The resignation of Mr F. W. de Klerk as leader of the National Party has moved South Africa a step closer to becoming a de facto one-party state along the lines of Zimbabwe to the north.
As the succession struggle develops in South Africa's former governing party, the immediate beneficiary of Mr De Klerk's resignation, and the damaging blow it inflicted on the morale of the NP, is undoubtedly Nelson Mandela's African National Congress.
Even before Mr De Klerk's resignation, the ANC's political ascendancy was impressive: it won 62 per cent of the vote in the April 1994 election, more than three times that of its nearest rival, the NP.
Mr De Klerk's decision to quit the political arena will strengthen arguments for regarding South Africa as a state in which opposition parties are confined to the periphery, and the hegemony of the ruling party assured for the foreseeable future.
One of the reasons given by Mr De Klerk for resigning was his belief that the NP needed to be freed of the burden of its apartheid past, a legacy with which he recognised he was associated regardless of his role in helping to dismantle the apartheid state.
"I believe that the party needs to rejuvenate itself with fresh leadership," he said.
The implication of Mr De Klerk's reasoning is that a younger leader, untainted with the image of the NP as the progenitor and propagator of apartheid, will be better positioned to lead the party into the new millennium, a process which includes contesting the pending 1999 general election.
Mr De Klerk's prognosis may be proved right in the long run.
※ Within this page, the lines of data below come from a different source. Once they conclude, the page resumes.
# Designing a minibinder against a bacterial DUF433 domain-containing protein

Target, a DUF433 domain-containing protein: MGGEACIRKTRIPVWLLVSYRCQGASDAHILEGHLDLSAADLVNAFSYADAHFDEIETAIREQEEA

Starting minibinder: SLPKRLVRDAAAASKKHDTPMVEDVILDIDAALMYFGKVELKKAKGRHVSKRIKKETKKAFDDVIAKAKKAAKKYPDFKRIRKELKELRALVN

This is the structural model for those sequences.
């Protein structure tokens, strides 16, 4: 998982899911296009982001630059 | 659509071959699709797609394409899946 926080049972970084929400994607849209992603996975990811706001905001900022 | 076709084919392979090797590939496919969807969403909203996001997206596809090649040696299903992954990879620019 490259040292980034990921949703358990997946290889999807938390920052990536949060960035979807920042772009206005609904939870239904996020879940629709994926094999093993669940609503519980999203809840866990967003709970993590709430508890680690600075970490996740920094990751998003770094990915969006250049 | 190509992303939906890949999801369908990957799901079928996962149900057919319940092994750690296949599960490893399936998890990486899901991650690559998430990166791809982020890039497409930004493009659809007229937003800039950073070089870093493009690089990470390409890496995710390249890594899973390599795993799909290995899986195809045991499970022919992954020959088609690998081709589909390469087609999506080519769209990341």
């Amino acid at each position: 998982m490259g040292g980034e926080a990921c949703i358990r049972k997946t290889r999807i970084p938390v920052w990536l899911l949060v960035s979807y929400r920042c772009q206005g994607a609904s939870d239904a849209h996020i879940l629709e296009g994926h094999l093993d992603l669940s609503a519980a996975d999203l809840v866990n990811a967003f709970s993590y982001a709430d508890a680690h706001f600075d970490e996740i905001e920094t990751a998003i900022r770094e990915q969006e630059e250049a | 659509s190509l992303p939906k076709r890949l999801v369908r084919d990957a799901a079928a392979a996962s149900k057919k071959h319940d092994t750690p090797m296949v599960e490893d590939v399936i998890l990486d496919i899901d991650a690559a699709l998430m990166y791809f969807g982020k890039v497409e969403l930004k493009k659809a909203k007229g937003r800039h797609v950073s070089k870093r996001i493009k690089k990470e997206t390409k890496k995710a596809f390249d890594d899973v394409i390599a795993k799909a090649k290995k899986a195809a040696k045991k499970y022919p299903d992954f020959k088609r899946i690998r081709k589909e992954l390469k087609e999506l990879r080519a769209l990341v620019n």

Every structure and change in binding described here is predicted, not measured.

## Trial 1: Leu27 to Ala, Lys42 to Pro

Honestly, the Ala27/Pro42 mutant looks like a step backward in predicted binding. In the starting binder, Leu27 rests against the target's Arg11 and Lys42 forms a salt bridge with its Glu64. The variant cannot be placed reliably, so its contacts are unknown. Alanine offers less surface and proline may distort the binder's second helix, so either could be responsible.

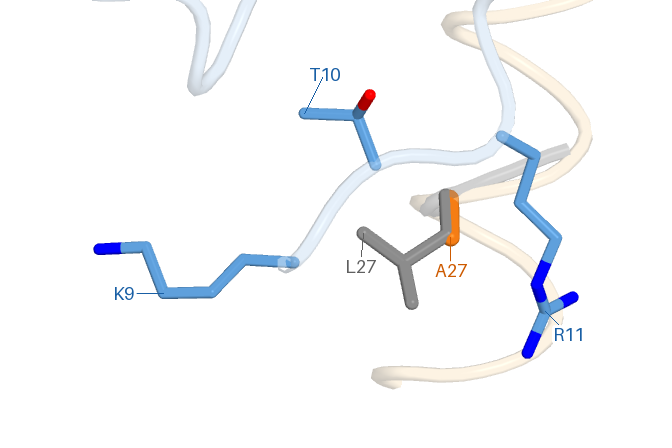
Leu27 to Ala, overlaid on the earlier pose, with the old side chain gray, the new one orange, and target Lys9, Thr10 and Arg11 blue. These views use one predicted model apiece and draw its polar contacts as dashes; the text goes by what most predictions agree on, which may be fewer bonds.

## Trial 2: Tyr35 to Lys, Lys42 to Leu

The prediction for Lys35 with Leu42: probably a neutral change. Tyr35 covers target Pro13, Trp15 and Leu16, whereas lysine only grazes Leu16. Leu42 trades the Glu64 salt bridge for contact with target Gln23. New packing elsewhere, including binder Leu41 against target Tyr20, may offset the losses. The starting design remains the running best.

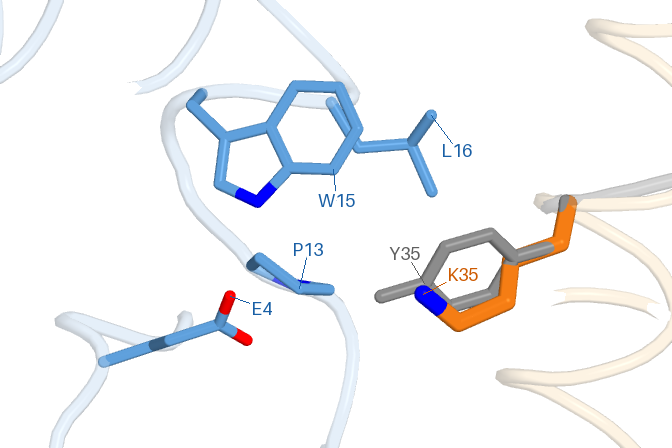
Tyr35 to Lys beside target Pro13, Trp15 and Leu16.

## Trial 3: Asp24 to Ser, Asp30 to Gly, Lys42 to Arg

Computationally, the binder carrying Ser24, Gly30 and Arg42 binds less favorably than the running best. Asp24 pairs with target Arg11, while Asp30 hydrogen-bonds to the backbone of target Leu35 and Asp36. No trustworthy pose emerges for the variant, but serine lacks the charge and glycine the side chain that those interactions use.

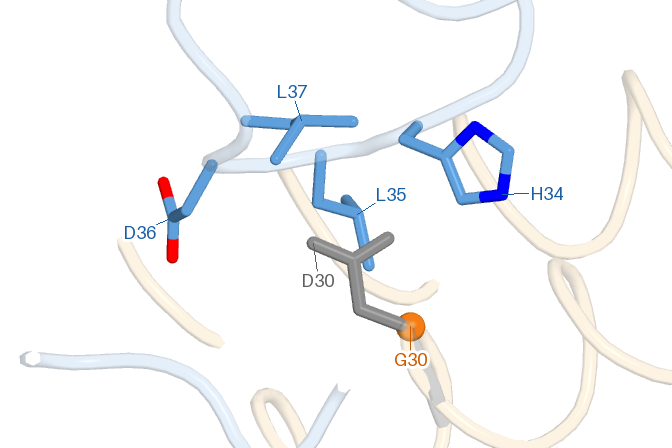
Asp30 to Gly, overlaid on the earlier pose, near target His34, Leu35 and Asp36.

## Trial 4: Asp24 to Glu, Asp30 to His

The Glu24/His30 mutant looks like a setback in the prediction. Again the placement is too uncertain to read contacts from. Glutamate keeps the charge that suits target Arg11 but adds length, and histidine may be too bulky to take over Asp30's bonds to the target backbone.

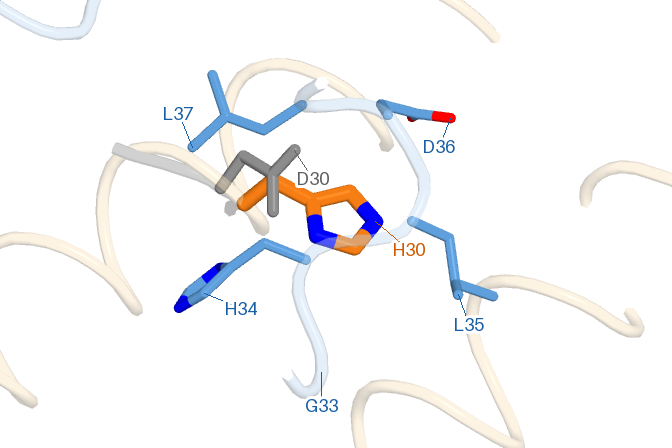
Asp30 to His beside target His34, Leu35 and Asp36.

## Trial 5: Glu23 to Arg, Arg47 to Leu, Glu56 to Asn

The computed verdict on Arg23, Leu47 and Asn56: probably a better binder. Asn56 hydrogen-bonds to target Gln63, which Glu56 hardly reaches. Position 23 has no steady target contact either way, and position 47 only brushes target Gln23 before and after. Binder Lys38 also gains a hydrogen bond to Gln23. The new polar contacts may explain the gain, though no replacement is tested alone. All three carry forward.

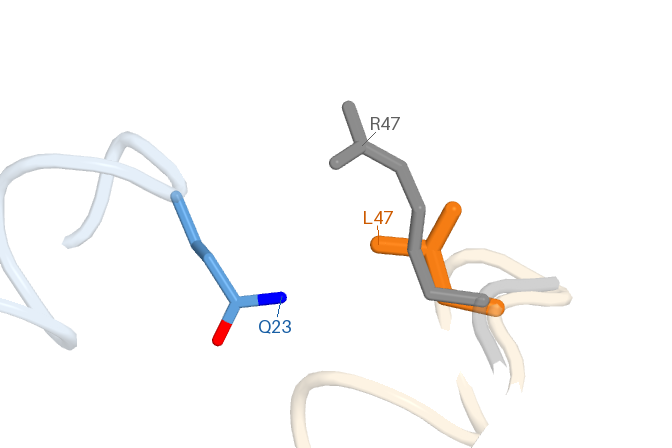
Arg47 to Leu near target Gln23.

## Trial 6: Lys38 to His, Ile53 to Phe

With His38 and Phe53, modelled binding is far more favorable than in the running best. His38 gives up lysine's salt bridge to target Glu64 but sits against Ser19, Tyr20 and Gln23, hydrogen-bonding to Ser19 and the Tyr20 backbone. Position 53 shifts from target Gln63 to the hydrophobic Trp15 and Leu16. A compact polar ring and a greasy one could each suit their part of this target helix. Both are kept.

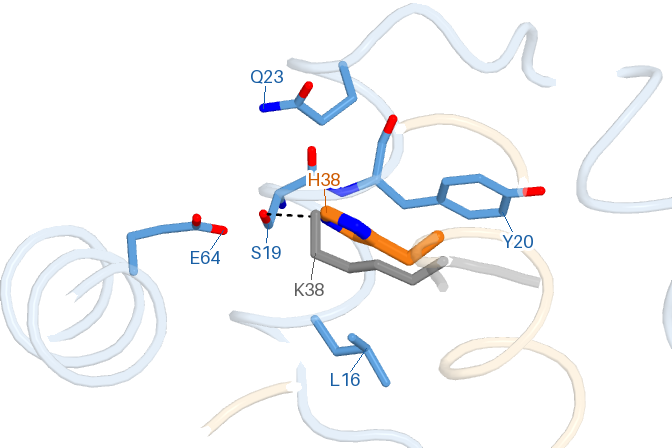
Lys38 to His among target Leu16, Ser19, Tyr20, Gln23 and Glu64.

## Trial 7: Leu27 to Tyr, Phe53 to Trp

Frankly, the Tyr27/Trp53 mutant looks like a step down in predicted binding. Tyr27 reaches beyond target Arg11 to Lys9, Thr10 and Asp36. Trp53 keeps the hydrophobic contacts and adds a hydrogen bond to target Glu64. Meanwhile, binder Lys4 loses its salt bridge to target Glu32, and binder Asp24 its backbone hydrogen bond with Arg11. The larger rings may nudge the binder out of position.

But his resignation is a major setback to the NP for the immediate future.
None of his possible successors can match his image as a mature politician who rose above the dictates of tribe and caste to win accolades throughout the world and be awarded the Nobel Prize for Peace.
Significantly, none of the contenders in the succession struggle is completely untainted by apartheid, not Sam de Beer, not Danie Schutte, not former Foreign Minister Pik Botha - who has emerged as a late candidate on condition that the party agree to allow him to lead it back into President Mandela's government of national unity - and not Marthinus van Schalkwyk, who has admitted to being a paid agent of military intelligence in the 1980s.
Mr De Klerk's resignation does not come at a high point in the party's fortunes. Since the April 1994 election, the level of its support has declined from 20 to 15 per cent - and even less according to some polls.
The party is in disarray beyond the Western Cape. Successive defeats at the hands of the minuscule Democratic Party in conservative towns where it was once invincible indicate that it is becoming a regional party in all but name.
While the NP is likely to suffer further humiliation at the hands of small parties, there is no evidence that any of the existing parties is poised to make inroads into the ANC's vast constituency. Quite the opposite: the ANC is homing in on Mangosuthu Buthelezi's Inkatha Freedom Party.
Opinion polls put the IFP's national level of support at less than five per cent.
Last year's local government election in KwaZulu-Natal shows that IFP support has declined since 1994, dropping from just 50 per cent to under 45 per cent in the province. Closer scrutiny of the results indicates that it was routed by the ANC in urban areas, a positive sign for the ANC in a country where urbanisation is a dominant sociological trend.
AT the same time, there are signs of a rapprochement between the ANC and the IFP, one which may result in a merger based on a common commitment to Africanism but one which will see the IFP confined to the role of a junior partner - if it is not absorbed as Joshua Nkomo's Zapu was in Zimbabwe when it merged with Robert Mugabe's Zanu-PF.
The immediate future is thus one of continued and probably enhanced ANC dominance, with or without the incorporation of the IFP. The remaining smaller parties seem set to squabble over a declining non-ANC vote.
But, even if they reach an electoral accommodation between themselves, they will be marginalised by the ANC's political preponderance.
The ANC is, of course, an alliance of disparate racial, ethnic, class and ideological forces and is bound, sooner or later, to generate its own opposition by shedding some malcontents. But that, like the hypothetical rejuvenation of the NP, is still a long way down the line.